The list of Chicago-area hospitals teaming up with one another is ever-expanding. Just this month, Loyola Medicine announced plans to buy MacNeal Hospital in Berwyn and Rush said it would acquire Little Company of Mary Hospital and Health Care Centers.
Presence Health agreed in August to become part of Amita Health. University of Chicago Medicine finalized its merger last year with Ingalls Health System. Northwestern Medicine is still in talks to add Centegra Health System in the northwest suburbs.
Illinois, in fact, was among the top three states in the year’s third quarter for hospital deal announcements, along with New York and Pennsylvania, according to Skokie-based advisory and consulting firm Kaufman, Hall and Associates. Each had three transactions.
In Illinois, the leaders of Loyola, Rush, Northwestern, Amita and University of Chicago Medicine have all said acquiring more hospitals will help them improve patient care by giving more people in the acquired hospitals’ communities access to their services and, in some cases, lowering costs for the hospitals.
“I don’t see this as anything but a win for consumers,” said Amita President and CEO Mark Frey, in August, of Ascension’s plans to acquire the Presence hospitals, making them part of the Amita system.
But data show that hospital consolidations don’t always lead to lower prices or better care.
In some cases, mergers might financially stabilize hospitals so they can better serve their communities, said Martin Gaynor, a professor economics and health policy at Carnegie Mellon University. Presence and Little Company of Mary, for example, had faced financial struggles before they agreed to be acquired.

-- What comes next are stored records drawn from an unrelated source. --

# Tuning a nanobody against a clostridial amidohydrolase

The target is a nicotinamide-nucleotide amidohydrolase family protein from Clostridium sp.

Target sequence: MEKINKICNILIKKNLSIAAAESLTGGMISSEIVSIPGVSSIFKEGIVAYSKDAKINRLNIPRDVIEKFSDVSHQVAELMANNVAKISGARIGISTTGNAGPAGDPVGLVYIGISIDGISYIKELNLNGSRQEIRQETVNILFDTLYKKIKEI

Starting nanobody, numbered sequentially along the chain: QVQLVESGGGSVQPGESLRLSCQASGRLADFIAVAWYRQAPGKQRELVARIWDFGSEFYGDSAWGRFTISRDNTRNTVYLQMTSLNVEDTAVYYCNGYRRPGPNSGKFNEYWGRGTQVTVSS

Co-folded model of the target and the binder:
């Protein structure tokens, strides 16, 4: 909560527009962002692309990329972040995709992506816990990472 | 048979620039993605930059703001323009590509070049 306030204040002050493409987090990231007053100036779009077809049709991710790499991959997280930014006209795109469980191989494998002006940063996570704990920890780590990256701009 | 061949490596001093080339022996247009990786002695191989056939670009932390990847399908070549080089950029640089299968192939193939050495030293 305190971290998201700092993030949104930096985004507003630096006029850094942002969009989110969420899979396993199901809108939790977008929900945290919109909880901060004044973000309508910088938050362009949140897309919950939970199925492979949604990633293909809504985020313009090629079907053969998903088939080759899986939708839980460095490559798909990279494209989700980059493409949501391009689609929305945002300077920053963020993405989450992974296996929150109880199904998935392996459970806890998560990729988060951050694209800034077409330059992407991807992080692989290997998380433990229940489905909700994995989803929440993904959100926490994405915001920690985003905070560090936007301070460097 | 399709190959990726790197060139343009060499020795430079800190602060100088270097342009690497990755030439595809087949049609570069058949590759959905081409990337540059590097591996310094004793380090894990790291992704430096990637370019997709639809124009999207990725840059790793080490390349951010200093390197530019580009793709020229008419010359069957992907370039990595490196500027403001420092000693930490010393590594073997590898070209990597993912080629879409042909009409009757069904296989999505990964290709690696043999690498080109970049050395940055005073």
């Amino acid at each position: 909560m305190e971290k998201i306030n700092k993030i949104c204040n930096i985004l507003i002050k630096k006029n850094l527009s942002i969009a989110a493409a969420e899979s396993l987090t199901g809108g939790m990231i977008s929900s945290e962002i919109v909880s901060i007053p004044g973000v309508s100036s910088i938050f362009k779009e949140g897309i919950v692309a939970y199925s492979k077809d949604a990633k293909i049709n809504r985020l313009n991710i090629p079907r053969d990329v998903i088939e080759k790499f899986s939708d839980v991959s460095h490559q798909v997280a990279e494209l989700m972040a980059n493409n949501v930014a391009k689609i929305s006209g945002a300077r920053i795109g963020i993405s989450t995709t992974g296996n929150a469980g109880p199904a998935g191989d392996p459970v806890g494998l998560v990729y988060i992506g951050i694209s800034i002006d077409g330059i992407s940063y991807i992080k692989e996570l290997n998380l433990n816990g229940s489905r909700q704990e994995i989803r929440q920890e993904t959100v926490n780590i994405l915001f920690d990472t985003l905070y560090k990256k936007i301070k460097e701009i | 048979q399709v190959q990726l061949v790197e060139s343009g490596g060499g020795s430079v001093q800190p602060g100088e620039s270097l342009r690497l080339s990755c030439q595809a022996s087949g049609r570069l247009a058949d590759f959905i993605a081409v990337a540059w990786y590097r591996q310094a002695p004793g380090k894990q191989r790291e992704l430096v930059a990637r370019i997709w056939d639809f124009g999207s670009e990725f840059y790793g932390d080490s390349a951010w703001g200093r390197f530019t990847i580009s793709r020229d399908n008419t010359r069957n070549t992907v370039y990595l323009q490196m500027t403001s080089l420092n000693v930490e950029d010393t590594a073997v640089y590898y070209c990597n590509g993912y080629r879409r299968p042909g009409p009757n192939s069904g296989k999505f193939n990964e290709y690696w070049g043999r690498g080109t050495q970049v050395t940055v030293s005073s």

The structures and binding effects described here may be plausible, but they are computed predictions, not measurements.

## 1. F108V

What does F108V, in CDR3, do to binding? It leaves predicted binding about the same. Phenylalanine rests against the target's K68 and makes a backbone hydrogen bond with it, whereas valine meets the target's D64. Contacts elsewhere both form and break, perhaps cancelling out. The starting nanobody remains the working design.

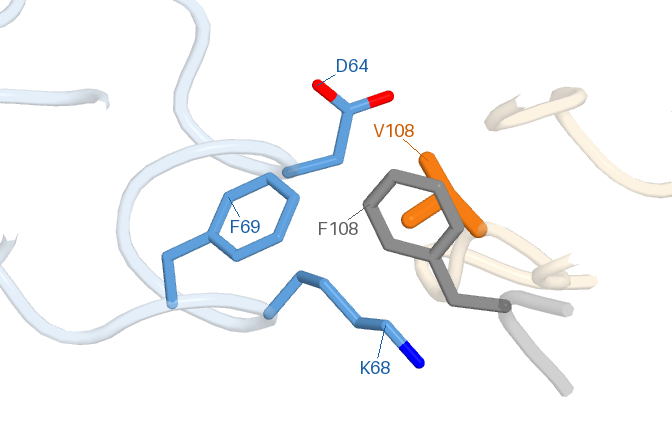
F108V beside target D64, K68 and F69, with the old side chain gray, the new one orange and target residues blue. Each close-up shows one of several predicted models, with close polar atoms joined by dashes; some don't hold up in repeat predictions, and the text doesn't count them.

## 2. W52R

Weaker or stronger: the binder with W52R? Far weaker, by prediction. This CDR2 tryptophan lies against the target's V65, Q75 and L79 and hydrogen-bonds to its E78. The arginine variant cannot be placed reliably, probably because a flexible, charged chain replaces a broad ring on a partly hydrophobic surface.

But generally, hospital consolidation results in higher prices for insurance companies, and those costs can be passed along to consumers through higher premiums and other payments, said Gaynor, who wrote, with a co-author, a 2012 review of studies on the issue, published by the Robert Wood Johnson Foundation. Insurers could pass those costs onto employers, which could affect wages or lead to higher premiums or skimpier benefits for workers.
When hospitals merge in markets that already have few competitors, prices can increase by more than 20 percent, according to Gaynor’s review.

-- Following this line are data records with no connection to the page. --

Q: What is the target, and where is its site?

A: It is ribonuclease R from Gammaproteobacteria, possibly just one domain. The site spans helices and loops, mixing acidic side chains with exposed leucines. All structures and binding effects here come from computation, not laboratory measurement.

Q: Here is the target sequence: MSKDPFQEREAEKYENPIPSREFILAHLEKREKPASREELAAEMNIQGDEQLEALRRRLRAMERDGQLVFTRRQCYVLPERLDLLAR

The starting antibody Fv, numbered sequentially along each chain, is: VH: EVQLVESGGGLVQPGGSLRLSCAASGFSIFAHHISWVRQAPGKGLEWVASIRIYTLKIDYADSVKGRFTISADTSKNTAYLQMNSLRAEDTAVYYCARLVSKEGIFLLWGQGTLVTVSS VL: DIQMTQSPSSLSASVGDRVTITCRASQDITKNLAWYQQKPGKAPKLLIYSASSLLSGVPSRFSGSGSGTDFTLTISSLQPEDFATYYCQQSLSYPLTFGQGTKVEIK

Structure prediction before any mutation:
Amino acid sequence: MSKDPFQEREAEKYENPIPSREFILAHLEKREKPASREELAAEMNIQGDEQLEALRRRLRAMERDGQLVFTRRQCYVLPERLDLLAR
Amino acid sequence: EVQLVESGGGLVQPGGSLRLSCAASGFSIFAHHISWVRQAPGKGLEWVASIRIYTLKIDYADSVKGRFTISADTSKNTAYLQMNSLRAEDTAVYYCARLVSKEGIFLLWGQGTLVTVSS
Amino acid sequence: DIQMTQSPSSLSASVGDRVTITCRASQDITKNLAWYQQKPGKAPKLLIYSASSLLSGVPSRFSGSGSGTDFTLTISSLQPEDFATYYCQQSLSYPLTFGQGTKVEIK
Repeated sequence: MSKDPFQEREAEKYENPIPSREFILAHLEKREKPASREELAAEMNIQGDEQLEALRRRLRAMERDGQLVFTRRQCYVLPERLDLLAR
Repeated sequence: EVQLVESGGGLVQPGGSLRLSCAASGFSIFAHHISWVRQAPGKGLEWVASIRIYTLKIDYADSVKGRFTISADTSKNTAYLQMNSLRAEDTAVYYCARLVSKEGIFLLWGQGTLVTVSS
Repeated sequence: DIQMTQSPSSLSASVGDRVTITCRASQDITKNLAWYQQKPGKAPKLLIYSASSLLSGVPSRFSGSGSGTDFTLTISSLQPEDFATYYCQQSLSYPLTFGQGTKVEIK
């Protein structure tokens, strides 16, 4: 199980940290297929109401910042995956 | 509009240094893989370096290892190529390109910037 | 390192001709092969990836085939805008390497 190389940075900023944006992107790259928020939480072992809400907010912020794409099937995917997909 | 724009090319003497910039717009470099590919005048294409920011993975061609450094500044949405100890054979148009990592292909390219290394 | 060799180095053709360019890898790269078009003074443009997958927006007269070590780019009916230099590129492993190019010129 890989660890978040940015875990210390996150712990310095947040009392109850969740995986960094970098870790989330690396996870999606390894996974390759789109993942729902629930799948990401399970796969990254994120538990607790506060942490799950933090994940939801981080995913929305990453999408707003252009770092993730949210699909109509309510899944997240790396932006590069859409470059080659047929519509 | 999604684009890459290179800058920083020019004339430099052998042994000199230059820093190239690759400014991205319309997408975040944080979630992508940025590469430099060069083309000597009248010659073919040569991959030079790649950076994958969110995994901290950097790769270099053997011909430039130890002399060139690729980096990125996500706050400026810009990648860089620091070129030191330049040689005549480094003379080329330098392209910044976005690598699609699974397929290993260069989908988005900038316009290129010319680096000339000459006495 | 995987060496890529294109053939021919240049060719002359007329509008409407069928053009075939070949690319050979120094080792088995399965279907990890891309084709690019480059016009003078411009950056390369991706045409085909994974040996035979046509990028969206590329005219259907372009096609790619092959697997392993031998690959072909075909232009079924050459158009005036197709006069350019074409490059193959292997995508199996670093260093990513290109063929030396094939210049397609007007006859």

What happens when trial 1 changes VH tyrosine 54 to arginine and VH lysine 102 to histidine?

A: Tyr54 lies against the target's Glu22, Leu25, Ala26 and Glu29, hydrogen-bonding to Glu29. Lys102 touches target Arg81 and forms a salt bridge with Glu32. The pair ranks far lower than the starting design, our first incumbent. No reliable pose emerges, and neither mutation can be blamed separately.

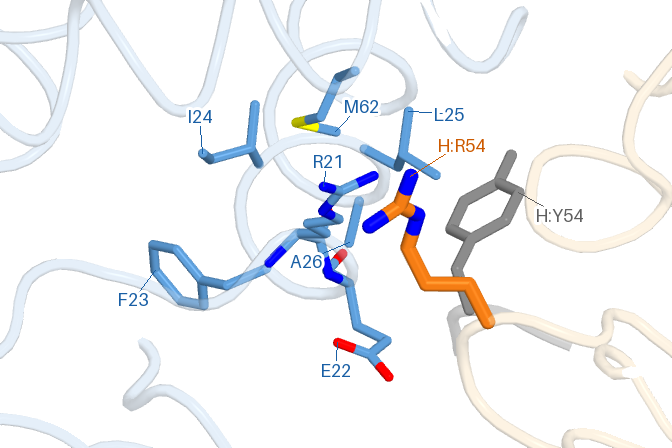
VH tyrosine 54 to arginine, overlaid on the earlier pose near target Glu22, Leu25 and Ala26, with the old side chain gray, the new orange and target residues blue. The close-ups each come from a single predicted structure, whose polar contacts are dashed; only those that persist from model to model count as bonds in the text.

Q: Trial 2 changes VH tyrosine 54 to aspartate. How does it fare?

“That is the story that plays out over and over and over again in the data,” said Amanda Starc, an associate professor at Northwestern University’s Kellogg School of Management.
The Chicago area already has seen a case of increased prices after a hospital merger.
In 2007, seven years after NorthShore University HealthSystem (then called Evanston Northwestern Healthcare) acquired Highland Park Hospital, the Federal Trade Commission ruled the deal was anti-competitive and resulted in higher prices for insurers and consumers. But the FTC allowed NorthShore to keep the hospital as long as it accepted guidelines in negotiating contracts with health insurance companies.
Some hospital systems, like those in the Chicago area, may now be setting their sights on suburban, community hospitals in hopes of avoiding heavy antitrust scrutiny, Starc said.
They may be trying to avoid a situation like the one Advocate Health Care and NorthShore recently faced when they tried to merge. Earlier this year, the two systems walked away from plans to unite after a federal judge ruled in favor of the FTC, which challenged the deal. The FTC alleged the merger would have reduced competition in the northern suburbs because the systems had geographically overlapping hospitals. That, the FTC said, would have led to higher prices for health care and lower incentives to improve the quality of care.